- [DESCRIPTION OF THE TASK] In the copy, every record below must appear exactly as given, and no picture may appear.

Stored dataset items

________

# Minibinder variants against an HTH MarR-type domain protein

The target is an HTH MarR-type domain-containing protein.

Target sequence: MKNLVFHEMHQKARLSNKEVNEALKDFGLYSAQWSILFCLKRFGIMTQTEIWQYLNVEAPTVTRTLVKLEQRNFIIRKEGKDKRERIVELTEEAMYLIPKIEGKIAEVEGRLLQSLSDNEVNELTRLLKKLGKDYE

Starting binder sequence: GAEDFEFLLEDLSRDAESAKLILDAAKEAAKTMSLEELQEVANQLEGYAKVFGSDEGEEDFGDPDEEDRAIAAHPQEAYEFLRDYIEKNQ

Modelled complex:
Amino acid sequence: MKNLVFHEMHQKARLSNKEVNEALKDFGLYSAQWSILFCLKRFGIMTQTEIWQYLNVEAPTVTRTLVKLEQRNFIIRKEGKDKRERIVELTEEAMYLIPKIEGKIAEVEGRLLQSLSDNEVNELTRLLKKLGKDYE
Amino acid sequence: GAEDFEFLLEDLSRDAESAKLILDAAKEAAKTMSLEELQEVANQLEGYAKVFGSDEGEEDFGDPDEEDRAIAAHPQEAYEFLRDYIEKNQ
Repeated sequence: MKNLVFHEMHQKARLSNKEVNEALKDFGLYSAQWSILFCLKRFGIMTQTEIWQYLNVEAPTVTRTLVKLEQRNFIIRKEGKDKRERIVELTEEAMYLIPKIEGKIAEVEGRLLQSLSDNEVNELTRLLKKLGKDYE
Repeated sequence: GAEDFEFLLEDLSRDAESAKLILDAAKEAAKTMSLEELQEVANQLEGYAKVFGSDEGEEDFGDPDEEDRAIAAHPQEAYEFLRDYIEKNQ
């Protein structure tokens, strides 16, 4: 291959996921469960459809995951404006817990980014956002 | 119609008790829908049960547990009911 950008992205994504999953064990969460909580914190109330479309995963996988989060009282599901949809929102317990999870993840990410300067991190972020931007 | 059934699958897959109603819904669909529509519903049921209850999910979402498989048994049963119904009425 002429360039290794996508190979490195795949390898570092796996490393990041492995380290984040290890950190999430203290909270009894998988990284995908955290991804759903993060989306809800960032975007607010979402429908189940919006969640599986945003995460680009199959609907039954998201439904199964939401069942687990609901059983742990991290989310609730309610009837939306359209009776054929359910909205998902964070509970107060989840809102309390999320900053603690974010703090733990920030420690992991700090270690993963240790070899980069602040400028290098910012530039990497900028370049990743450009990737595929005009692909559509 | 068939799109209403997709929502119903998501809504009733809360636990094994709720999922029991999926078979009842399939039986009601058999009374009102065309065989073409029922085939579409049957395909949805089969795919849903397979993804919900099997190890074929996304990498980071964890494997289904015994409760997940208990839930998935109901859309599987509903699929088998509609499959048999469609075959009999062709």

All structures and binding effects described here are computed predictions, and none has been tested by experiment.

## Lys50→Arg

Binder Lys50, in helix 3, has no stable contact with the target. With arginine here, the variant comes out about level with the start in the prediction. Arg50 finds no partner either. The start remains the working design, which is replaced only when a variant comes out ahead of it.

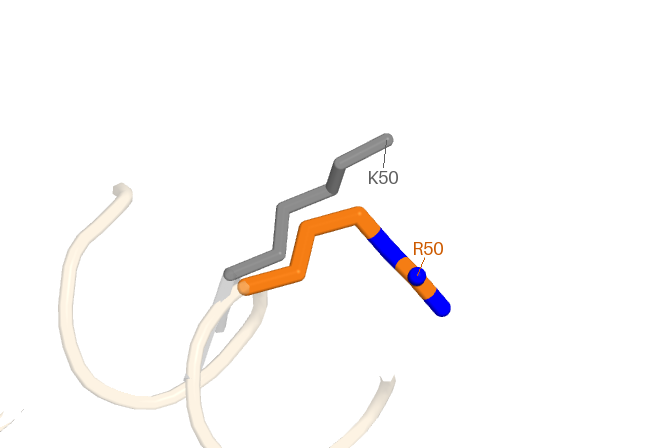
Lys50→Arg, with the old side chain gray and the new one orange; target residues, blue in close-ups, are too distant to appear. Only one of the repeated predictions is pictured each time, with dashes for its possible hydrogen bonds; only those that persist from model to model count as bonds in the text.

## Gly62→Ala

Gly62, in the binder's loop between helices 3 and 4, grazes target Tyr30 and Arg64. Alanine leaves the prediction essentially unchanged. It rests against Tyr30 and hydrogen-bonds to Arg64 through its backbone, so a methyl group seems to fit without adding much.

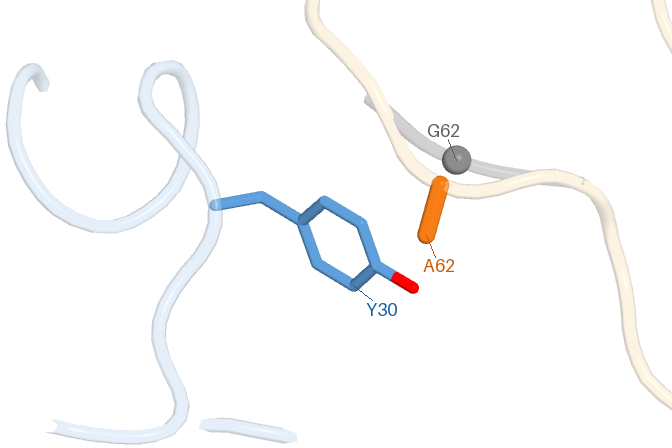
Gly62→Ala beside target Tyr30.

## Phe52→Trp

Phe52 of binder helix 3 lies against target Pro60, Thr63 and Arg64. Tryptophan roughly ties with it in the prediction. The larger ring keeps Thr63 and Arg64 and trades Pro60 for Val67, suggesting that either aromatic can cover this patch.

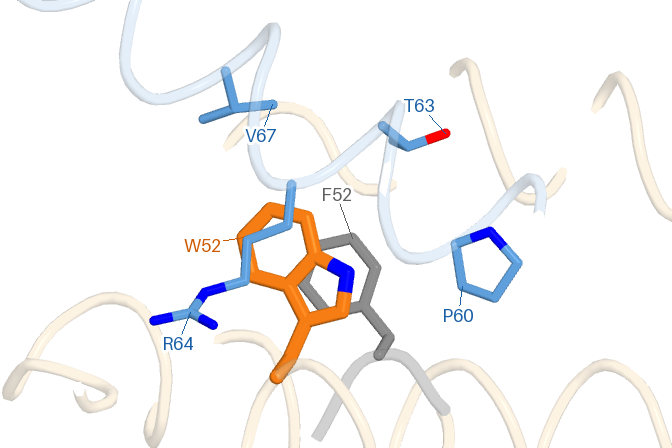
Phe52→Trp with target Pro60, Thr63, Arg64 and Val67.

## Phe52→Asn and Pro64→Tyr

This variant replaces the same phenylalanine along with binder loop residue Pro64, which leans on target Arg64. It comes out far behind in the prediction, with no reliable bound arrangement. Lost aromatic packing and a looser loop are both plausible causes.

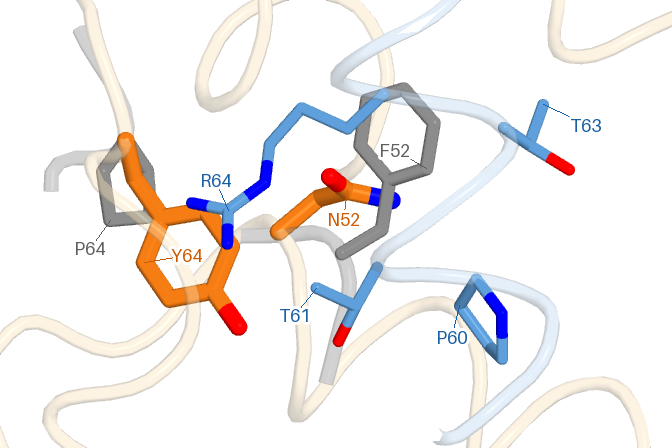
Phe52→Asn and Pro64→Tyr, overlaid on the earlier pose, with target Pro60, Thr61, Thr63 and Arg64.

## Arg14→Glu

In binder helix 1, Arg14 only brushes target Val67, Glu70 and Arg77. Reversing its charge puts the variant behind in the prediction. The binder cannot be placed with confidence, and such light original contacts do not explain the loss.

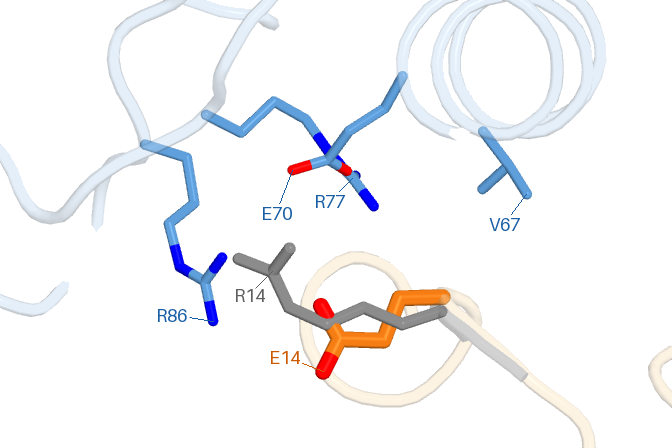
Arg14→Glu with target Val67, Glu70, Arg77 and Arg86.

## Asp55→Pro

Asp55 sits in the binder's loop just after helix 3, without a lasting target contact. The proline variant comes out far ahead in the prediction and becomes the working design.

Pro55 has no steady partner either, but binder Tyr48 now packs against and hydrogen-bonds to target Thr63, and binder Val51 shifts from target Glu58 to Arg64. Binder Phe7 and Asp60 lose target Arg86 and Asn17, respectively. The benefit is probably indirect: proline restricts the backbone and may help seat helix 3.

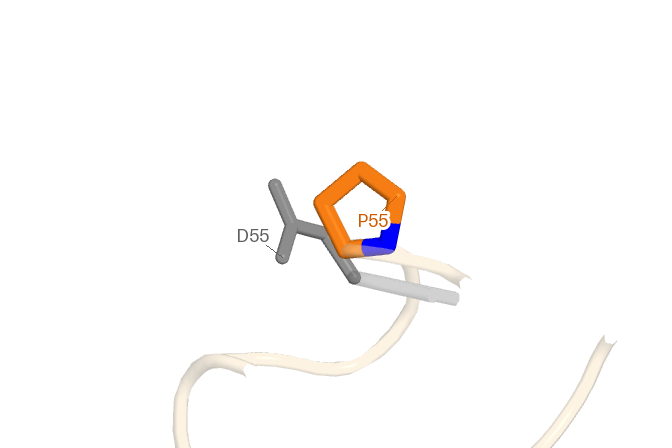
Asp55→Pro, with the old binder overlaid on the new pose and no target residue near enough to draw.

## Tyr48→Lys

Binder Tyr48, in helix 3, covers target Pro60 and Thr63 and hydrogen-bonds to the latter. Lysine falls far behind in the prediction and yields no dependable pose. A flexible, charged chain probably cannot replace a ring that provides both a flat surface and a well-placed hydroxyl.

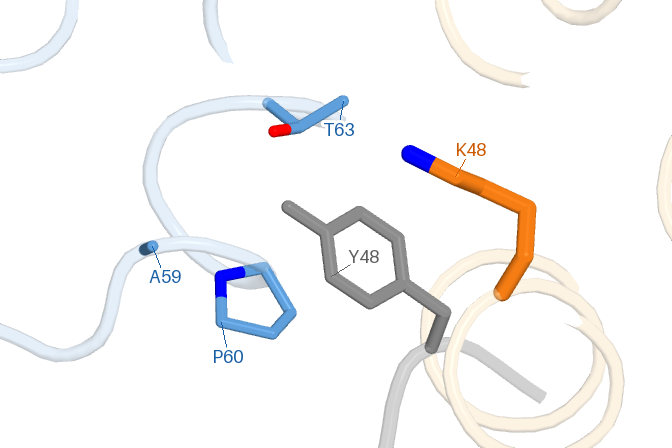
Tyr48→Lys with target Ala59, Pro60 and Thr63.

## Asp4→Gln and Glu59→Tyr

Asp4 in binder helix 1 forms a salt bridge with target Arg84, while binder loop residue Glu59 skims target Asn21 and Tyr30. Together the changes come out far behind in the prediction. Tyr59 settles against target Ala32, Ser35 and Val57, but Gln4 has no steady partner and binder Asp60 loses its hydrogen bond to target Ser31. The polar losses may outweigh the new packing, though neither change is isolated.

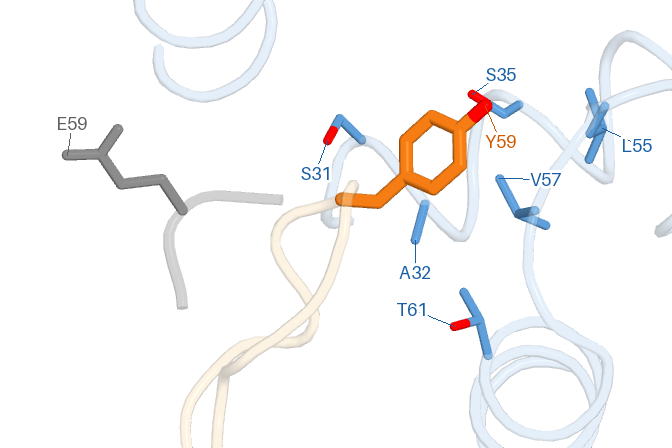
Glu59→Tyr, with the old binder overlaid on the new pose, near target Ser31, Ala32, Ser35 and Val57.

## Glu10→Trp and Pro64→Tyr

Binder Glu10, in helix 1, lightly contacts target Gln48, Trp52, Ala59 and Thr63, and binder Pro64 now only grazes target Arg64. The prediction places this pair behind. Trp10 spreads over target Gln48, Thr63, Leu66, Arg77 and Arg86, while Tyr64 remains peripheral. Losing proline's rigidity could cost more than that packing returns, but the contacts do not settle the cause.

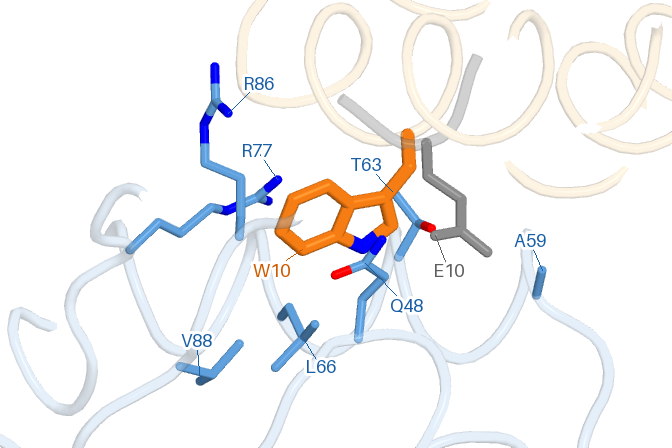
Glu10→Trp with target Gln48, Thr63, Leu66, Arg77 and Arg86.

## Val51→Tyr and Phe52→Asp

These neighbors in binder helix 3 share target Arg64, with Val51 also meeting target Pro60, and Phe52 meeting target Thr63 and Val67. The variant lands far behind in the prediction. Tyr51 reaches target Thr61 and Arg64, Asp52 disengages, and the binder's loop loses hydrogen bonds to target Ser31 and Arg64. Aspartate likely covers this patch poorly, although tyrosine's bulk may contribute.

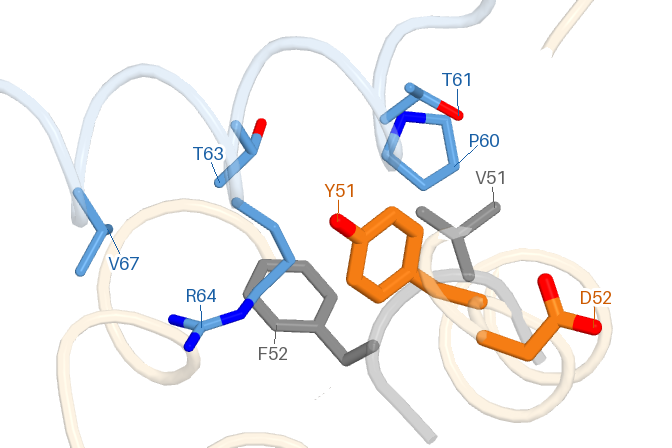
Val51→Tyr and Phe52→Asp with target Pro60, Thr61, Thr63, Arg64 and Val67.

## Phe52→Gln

________

- [THE COMPLETED TASK]
# Minibinder variants against an HTH MarR-type domain protein

The target is an HTH MarR-type domain-containing protein.

Target sequence: MKNLVFHEMHQKARLSNKEVNEALKDFGLYSAQWSILFCLKRFGIMTQTEIWQYLNVEAPTVTRTLVKLEQRNFIIRKEGKDKRERIVELTEEAMYLIPKIEGKIAEVEGRLLQSLSDNEVNELTRLLKKLGKDYE

Starting binder sequence: GAEDFEFLLEDLSRDAESAKLILDAAKEAAKTMSLEELQEVANQLEGYAKVFGSDEGEEDFGDPDEEDRAIAAHPQEAYEFLRDYIEKNQ

Modelled complex:
Amino acid sequence: MKNLVFHEMHQKARLSNKEVNEALKDFGLYSAQWSILFCLKRFGIMTQTEIWQYLNVEAPTVTRTLVKLEQRNFIIRKEGKDKRERIVELTEEAMYLIPKIEGKIAEVEGRLLQSLSDNEVNELTRLLKKLGKDYE
Amino acid sequence: GAEDFEFLLEDLSRDAESAKLILDAAKEAAKTMSLEELQEVANQLEGYAKVFGSDEGEEDFGDPDEEDRAIAAHPQEAYEFLRDYIEKNQ
Repeated sequence: MKNLVFHEMHQKARLSNKEVNEALKDFGLYSAQWSILFCLKRFGIMTQTEIWQYLNVEAPTVTRTLVKLEQRNFIIRKEGKDKRERIVELTEEAMYLIPKIEGKIAEVEGRLLQSLSDNEVNELTRLLKKLGKDYE
Repeated sequence: GAEDFEFLLEDLSRDAESAKLILDAAKEAAKTMSLEELQEVANQLEGYAKVFGSDEGEEDFGDPDEEDRAIAAHPQEAYEFLRDYIEKNQ
């Protein structure tokens, strides 16, 4: 291959996921469960459809995951404006817990980014956002 | 119609008790829908049960547990009911 950008992205994504999953064990969460909580914190109330479309995963996988989060009282599901949809929102317990999870993840990410300067991190972020931007 | 059934699958897959109603819904669909529509519903049921209850999910979402498989048994049963119904009425 002429360039290794996508190979490195795949390898570092796996490393990041492995380290984040290890950190999430203290909270009894998988990284995908955290991804759903993060989306809800960032975007607010979402429908189940919006969640599986945003995460680009199959609907039954998201439904199964939401069942687990609901059983742990991290989310609730309610009837939306359209009776054929359910909205998902964070509970107060989840809102309390999320900053603690974010703090733990920030420690992991700090270690993963240790070899980069602040400028290098910012530039990497900028370049990743450009990737595929005009692909559509 | 068939799109209403997709929502119903998501809504009733809360636990094994709720999922029991999926078979009842399939039986009601058999009374009102065309065989073409029922085939579409049957395909949805089969795919849903397979993804919900099997190890074929996304990498980071964890494997289904015994409760997940208990839930998935109901859309599987509903699929088998509609499959048999469609075959009999062709």

All structures and binding effects described here are computed predictions, and none has been tested by experiment.

## Lys50→Arg

Binder Lys50, in helix 3, has no stable contact with the target. With arginine here, the variant comes out about level with the start in the prediction. Arg50 finds no partner either. The start remains the working design, which is replaced only when a variant comes out ahead of it.

Lys50→Arg, with the old side chain gray and the new one orange; target residues, blue in close-ups, are too distant to appear. Only one of the repeated predictions is pictured each time, with dashes for its possible hydrogen bonds; only those that persist from model to model count as bonds in the text.

## Gly62→Ala

Gly62, in the binder's loop between helices 3 and 4, grazes target Tyr30 and Arg64. Alanine leaves the prediction essentially unchanged. It rests against Tyr30 and hydrogen-bonds to Arg64 through its backbone, so a methyl group seems to fit without adding much.

Gly62→Ala beside target Tyr30.

## Phe52→Trp

Phe52 of binder helix 3 lies against target Pro60, Thr63 and Arg64. Tryptophan roughly ties with it in the prediction. The larger ring keeps Thr63 and Arg64 and trades Pro60 for Val67, suggesting that either aromatic can cover this patch.

Phe52→Trp with target Pro60, Thr63, Arg64 and Val67.

## Phe52→Asn and Pro64→Tyr

This variant replaces the same phenylalanine along with binder loop residue Pro64, which leans on target Arg64. It comes out far behind in the prediction, with no reliable bound arrangement. Lost aromatic packing and a looser loop are both plausible causes.

Phe52→Asn and Pro64→Tyr, overlaid on the earlier pose, with target Pro60, Thr61, Thr63 and Arg64.

## Arg14→Glu

In binder helix 1, Arg14 only brushes target Val67, Glu70 and Arg77. Reversing its charge puts the variant behind in the prediction. The binder cannot be placed with confidence, and such light original contacts do not explain the loss.

Arg14→Glu with target Val67, Glu70, Arg77 and Arg86.

## Asp55→Pro

Asp55 sits in the binder's loop just after helix 3, without a lasting target contact. The proline variant comes out far ahead in the prediction and becomes the working design.

Pro55 has no steady partner either, but binder Tyr48 now packs against and hydrogen-bonds to target Thr63, and binder Val51 shifts from target Glu58 to Arg64. Binder Phe7 and Asp60 lose target Arg86 and Asn17, respectively. The benefit is probably indirect: proline restricts the backbone and may help seat helix 3.

Asp55→Pro, with the old binder overlaid on the new pose and no target residue near enough to draw.

## Tyr48→Lys

Binder Tyr48, in helix 3, covers target Pro60 and Thr63 and hydrogen-bonds to the latter. Lysine falls far behind in the prediction and yields no dependable pose. A flexible, charged chain probably cannot replace a ring that provides both a flat surface and a well-placed hydroxyl.

Tyr48→Lys with target Ala59, Pro60 and Thr63.

## Asp4→Gln and Glu59→Tyr

Asp4 in binder helix 1 forms a salt bridge with target Arg84, while binder loop residue Glu59 skims target Asn21 and Tyr30. Together the changes come out far behind in the prediction. Tyr59 settles against target Ala32, Ser35 and Val57, but Gln4 has no steady partner and binder Asp60 loses its hydrogen bond to target Ser31. The polar losses may outweigh the new packing, though neither change is isolated.

Glu59→Tyr, with the old binder overlaid on the new pose, near target Ser31, Ala32, Ser35 and Val57.

## Glu10→Trp and Pro64→Tyr

Binder Glu10, in helix 1, lightly contacts target Gln48, Trp52, Ala59 and Thr63, and binder Pro64 now only grazes target Arg64. The prediction places this pair behind. Trp10 spreads over target Gln48, Thr63, Leu66, Arg77 and Arg86, while Tyr64 remains peripheral. Losing proline's rigidity could cost more than that packing returns, but the contacts do not settle the cause.

Glu10→Trp with target Gln48, Thr63, Leu66, Arg77 and Arg86.

## Val51→Tyr and Phe52→Asp

These neighbors in binder helix 3 share target Arg64, with Val51 also meeting target Pro60, and Phe52 meeting target Thr63 and Val67. The variant lands far behind in the prediction. Tyr51 reaches target Thr61 and Arg64, Asp52 disengages, and the binder's loop loses hydrogen bonds to target Ser31 and Arg64. Aspartate likely covers this patch poorly, although tyrosine's bulk may contribute.

Val51→Tyr and Phe52→Asp with target Pro60, Thr61, Thr63, Arg64 and Val67.

## Phe52→Gln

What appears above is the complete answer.